When I was in 3rd grade I remember being befriended by this brown hair boy. I think his name was Nick. Anyway, It was a big deal to have him be my friend, because when I was in 3rd grade I didn't have many friends. Especially not friends like Nick. Nick was one of those charismatic kids that was friends with everyone, and could get away with anything - even befriending the class nerd. I was so happy. He talked to me and played and we even passed notes. He got my jokes and it was great. We laughed a lot.

Well, one day, not realizing that the level of friendship he had with me was the same as everyone else's - nothing special. I decided to pass him one of THOSE notes. You know the notes with the check boxes: yes, no, maybe?

I thought I was going to finally have a boy want to "go out with me" (looking back I can't believe 3rd graders "go out") so I took out my pink pen and wrote the words you can't take back:

I like you, do you like me? Yes, No, Maybe (please check one).

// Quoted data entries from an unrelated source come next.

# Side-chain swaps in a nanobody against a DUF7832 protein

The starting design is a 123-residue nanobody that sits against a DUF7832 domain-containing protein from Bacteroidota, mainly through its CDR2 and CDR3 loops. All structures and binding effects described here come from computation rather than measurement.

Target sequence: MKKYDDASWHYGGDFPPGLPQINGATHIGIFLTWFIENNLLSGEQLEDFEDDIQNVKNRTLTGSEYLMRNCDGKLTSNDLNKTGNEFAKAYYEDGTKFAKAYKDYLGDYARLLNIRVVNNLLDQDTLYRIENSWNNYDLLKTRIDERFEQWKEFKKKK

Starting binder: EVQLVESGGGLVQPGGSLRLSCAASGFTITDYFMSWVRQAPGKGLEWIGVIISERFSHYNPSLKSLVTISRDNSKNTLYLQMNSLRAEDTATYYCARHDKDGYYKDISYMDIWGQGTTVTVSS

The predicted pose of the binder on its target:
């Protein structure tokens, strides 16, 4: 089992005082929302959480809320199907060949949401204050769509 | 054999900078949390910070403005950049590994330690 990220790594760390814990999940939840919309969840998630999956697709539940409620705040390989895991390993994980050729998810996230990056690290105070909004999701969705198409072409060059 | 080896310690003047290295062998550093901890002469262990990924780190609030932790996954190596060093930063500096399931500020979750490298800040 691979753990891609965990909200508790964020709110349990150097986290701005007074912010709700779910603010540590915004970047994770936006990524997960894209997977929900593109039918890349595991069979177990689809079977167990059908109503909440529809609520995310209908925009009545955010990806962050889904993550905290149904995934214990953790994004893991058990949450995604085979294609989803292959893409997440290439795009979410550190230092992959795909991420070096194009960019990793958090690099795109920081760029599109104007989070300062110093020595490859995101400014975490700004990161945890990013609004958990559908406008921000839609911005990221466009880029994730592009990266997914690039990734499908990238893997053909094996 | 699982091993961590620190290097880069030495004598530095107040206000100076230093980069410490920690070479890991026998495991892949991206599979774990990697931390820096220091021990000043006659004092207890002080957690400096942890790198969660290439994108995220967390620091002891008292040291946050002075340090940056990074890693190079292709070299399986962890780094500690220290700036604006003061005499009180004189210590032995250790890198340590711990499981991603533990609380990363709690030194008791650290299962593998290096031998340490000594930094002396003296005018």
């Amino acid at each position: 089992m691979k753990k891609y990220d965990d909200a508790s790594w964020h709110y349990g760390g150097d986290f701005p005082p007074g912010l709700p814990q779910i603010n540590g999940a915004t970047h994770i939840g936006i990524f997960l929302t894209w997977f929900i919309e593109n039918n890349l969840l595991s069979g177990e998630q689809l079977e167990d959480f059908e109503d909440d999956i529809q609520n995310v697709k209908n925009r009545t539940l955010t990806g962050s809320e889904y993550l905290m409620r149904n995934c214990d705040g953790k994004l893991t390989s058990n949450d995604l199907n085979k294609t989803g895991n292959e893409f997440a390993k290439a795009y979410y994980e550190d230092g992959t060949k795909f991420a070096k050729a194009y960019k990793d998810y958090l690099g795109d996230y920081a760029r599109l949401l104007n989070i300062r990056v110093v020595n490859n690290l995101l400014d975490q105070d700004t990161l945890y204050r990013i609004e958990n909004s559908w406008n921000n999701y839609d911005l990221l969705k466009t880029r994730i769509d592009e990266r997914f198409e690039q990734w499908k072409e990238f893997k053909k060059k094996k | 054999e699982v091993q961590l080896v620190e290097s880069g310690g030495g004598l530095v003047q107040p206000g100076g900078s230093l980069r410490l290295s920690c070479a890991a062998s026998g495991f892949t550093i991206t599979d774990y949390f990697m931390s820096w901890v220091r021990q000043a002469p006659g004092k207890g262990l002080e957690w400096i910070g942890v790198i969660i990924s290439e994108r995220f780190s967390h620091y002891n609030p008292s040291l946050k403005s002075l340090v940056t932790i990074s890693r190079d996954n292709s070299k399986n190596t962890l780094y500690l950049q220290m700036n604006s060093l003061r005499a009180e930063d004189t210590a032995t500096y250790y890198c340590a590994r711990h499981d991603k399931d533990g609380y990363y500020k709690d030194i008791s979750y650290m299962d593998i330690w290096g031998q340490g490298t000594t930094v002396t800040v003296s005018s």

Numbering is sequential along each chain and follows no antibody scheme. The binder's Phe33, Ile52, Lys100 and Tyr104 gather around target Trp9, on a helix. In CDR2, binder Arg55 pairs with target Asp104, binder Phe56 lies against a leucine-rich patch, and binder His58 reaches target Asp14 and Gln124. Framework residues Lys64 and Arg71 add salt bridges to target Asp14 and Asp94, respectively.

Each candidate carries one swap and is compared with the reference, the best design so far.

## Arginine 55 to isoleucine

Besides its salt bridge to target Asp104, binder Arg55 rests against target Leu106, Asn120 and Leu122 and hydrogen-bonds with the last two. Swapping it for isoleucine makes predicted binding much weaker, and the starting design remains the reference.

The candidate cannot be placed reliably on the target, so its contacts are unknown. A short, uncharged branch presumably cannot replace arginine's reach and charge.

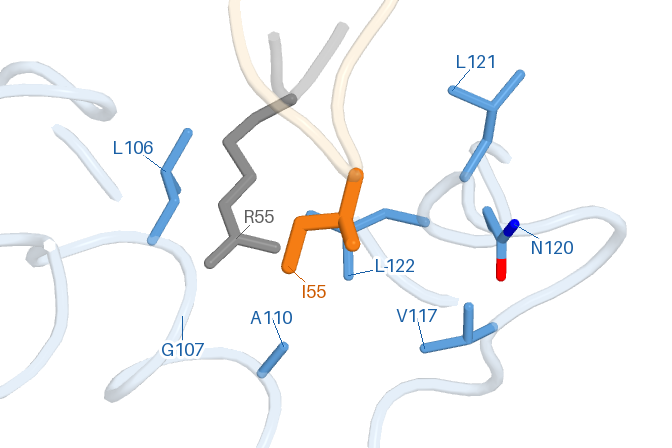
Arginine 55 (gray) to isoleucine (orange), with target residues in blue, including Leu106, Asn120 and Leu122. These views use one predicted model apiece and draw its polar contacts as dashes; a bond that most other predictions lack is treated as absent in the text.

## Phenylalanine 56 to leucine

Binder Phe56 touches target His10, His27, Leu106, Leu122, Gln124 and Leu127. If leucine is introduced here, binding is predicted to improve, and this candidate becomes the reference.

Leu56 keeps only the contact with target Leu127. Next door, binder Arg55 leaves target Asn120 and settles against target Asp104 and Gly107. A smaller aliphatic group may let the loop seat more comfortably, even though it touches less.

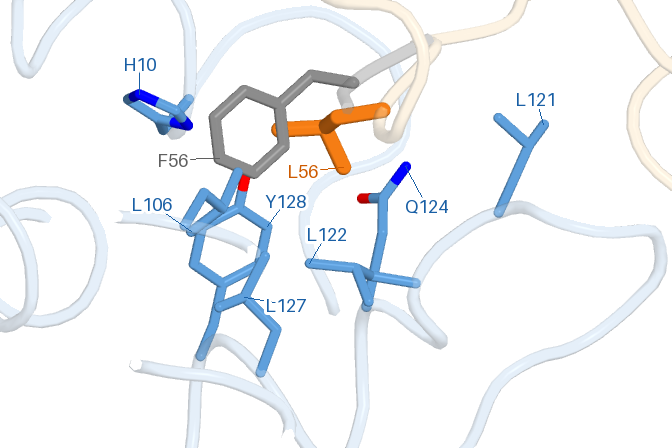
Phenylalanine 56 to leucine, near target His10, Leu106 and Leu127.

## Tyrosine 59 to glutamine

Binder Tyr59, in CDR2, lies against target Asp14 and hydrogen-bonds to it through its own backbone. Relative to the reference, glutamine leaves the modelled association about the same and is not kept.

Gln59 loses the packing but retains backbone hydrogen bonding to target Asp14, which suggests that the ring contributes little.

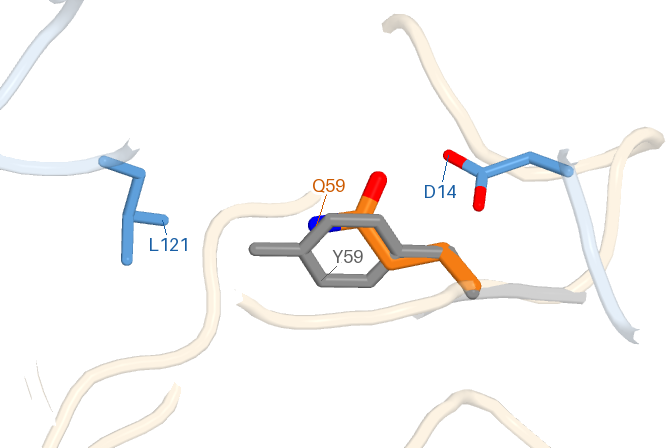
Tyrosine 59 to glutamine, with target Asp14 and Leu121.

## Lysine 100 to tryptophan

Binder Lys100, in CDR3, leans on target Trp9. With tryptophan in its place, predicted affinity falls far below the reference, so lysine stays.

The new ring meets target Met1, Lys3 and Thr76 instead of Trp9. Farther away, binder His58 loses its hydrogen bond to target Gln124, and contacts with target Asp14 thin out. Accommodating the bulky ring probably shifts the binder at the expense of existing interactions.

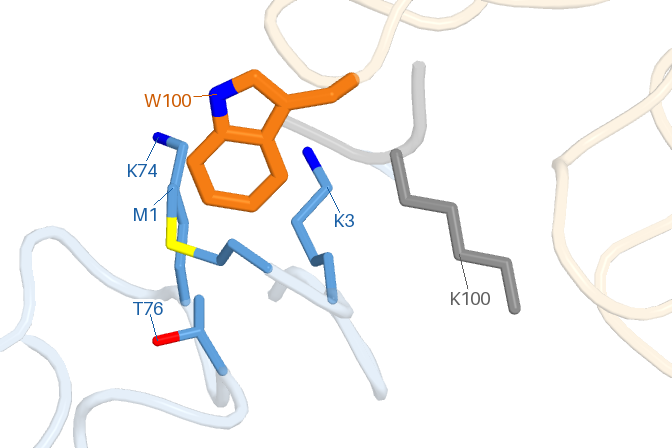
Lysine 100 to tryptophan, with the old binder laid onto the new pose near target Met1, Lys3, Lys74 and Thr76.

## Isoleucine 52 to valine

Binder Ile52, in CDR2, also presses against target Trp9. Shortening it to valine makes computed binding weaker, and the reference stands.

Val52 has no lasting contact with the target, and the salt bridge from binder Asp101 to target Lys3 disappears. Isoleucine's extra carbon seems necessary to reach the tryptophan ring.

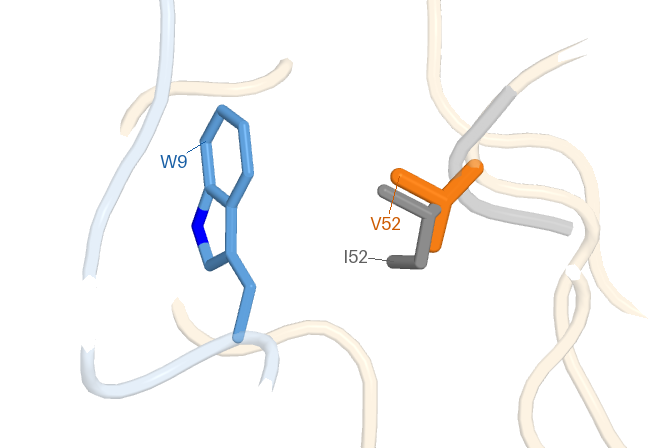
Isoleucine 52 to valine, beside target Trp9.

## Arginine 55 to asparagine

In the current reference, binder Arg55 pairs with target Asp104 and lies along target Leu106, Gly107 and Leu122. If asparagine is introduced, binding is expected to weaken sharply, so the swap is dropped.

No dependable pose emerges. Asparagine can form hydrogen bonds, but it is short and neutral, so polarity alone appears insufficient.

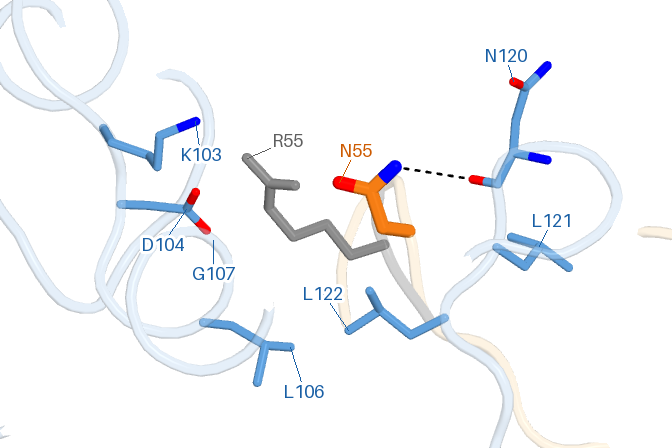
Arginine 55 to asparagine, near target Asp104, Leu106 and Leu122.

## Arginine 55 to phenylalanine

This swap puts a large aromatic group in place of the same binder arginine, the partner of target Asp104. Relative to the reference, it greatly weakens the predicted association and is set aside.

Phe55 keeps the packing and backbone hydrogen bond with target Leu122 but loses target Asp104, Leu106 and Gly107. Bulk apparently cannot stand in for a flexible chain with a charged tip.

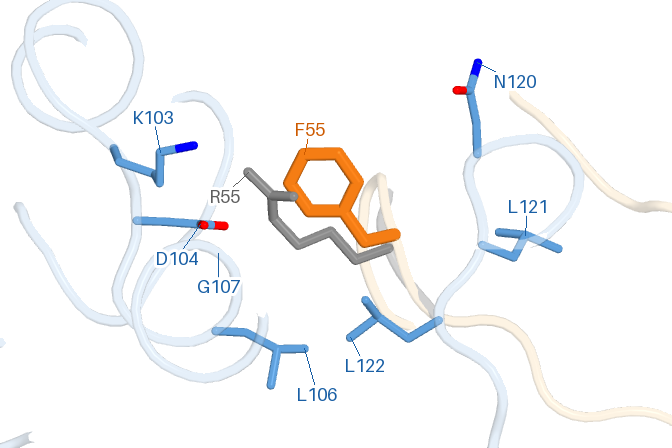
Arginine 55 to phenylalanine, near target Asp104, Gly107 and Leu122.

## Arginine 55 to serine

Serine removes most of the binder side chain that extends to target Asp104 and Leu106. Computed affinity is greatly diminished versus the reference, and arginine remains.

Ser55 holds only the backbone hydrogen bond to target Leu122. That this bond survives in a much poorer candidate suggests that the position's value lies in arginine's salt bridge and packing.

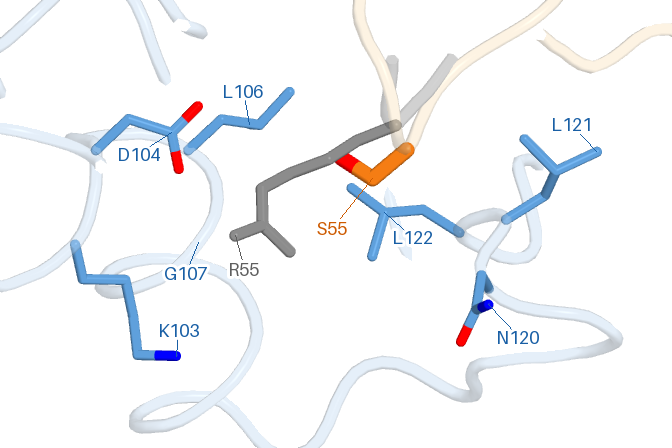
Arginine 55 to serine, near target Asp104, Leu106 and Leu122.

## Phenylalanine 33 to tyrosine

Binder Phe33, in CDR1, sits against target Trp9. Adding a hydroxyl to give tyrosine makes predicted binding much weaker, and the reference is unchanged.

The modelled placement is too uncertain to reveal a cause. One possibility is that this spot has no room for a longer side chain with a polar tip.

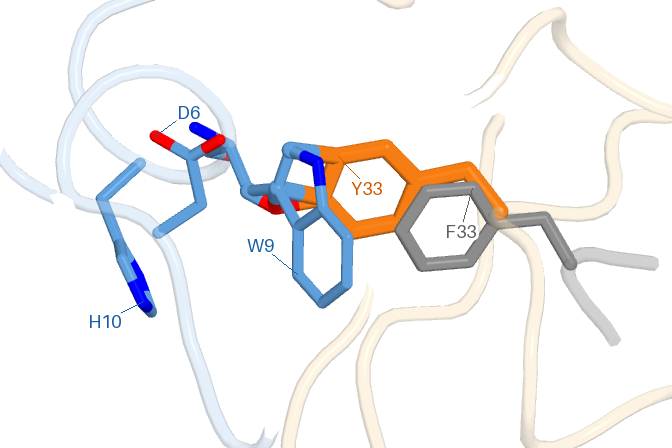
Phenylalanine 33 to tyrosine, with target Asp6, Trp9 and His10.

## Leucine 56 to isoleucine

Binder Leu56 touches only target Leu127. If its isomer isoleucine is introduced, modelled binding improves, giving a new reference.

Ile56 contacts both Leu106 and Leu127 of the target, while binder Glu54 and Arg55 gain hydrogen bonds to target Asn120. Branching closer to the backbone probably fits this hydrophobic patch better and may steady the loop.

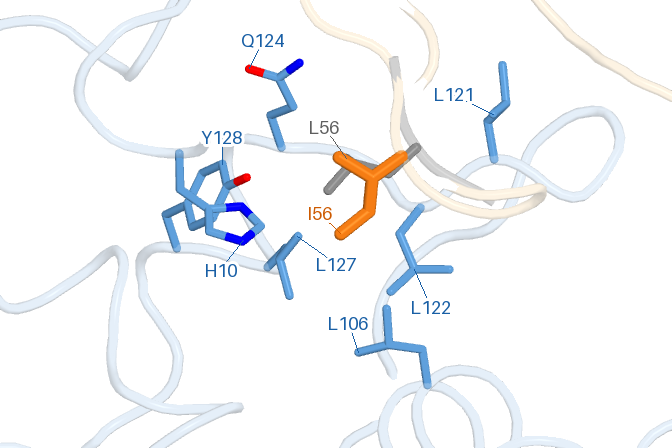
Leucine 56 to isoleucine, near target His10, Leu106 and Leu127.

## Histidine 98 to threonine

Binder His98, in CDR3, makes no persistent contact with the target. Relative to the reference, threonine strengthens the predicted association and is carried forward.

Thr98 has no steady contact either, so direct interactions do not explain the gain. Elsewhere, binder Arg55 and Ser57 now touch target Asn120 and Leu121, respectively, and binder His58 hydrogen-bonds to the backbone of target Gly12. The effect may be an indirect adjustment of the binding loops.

I was hopeful. I took a risk.

I folded up my note like a triangle and wrote on the outside to: Nick from:Teresa and passed it to him under the table.

I saw him unwrap the folded paper and read it as his face turned red. He quickly checked a box and re folded and addressed the note. When he passed it to me I held my breath. I hoped, I hoped and I opened up the note. The box checked was no. My little 3rd grade hands quivered a little. I barely held back the tears and ran to the bathroom. I waited until the ugly cry subsided and came back out into class. The room was filled with ribbing and knowing glances and giggles. I felt rejection and humiliation in a way my little child heart had never known before that point. I knew my friendship was over with Nick.

Looking back to that situation, there are many things I'd like to tell my 3rd grade self. I'd like to tell her about all the boys that will like her and pursue her someday, I'd like to show her pictures of the places that she'll go that she only dreams of and tell her stories of how some of those that mocked her ended up (that's pretty petty though). I'd like to comfort her with tales of men's magazine editors and the rich and the glamorous people that she'll make out with, and date and meet. I'd like to sit her down and tell her about the days in the future when she's a flight attendant and hit on all day by guys much better looking and just as funny as little 3rd grade Nick.

But I wouldn't want to tell her about the emptiness she'll feel after she makes out with one of those random glamorous dudes. I wouldn't want to tell her about the places she'll go that she dreams about - she goes usually alone and never with a hand to hold.

I don't want to tell her that still, over years later at 31 years old when feeling like she is totally fine, secure, confident and happy - she will find herself repeating the same old tired 3rd grade story all over again. Only instead of a note it's a instant message and a email.

That's pretty much the only difference.


How's that for a little Wednesday night vulnerability...:)

-----yes, yes, I may delete this when I think better of it-----

5 comments:

erin said...

don't you dare delete this. I can so relate! ...as can many others, of this I am sure.

Tami G. said...

i'm so glad i got to read this before you deleted it! will you write me a script about it? it's so real!

Carlo Bongiovanni said...

eheh your story was so clear to my eyes that i needed to tell u about it.
be happy! life is so ful of things that in your journey you'll find a way not to be alone..

cheers

teresa said...

Gratzi!!

Heather said...

Funny how your childhood never leaves you. The names of all the Nicks of the world are burned into our memories, luckily they are usually bald, drunk or bitter as we blossom ( a little late).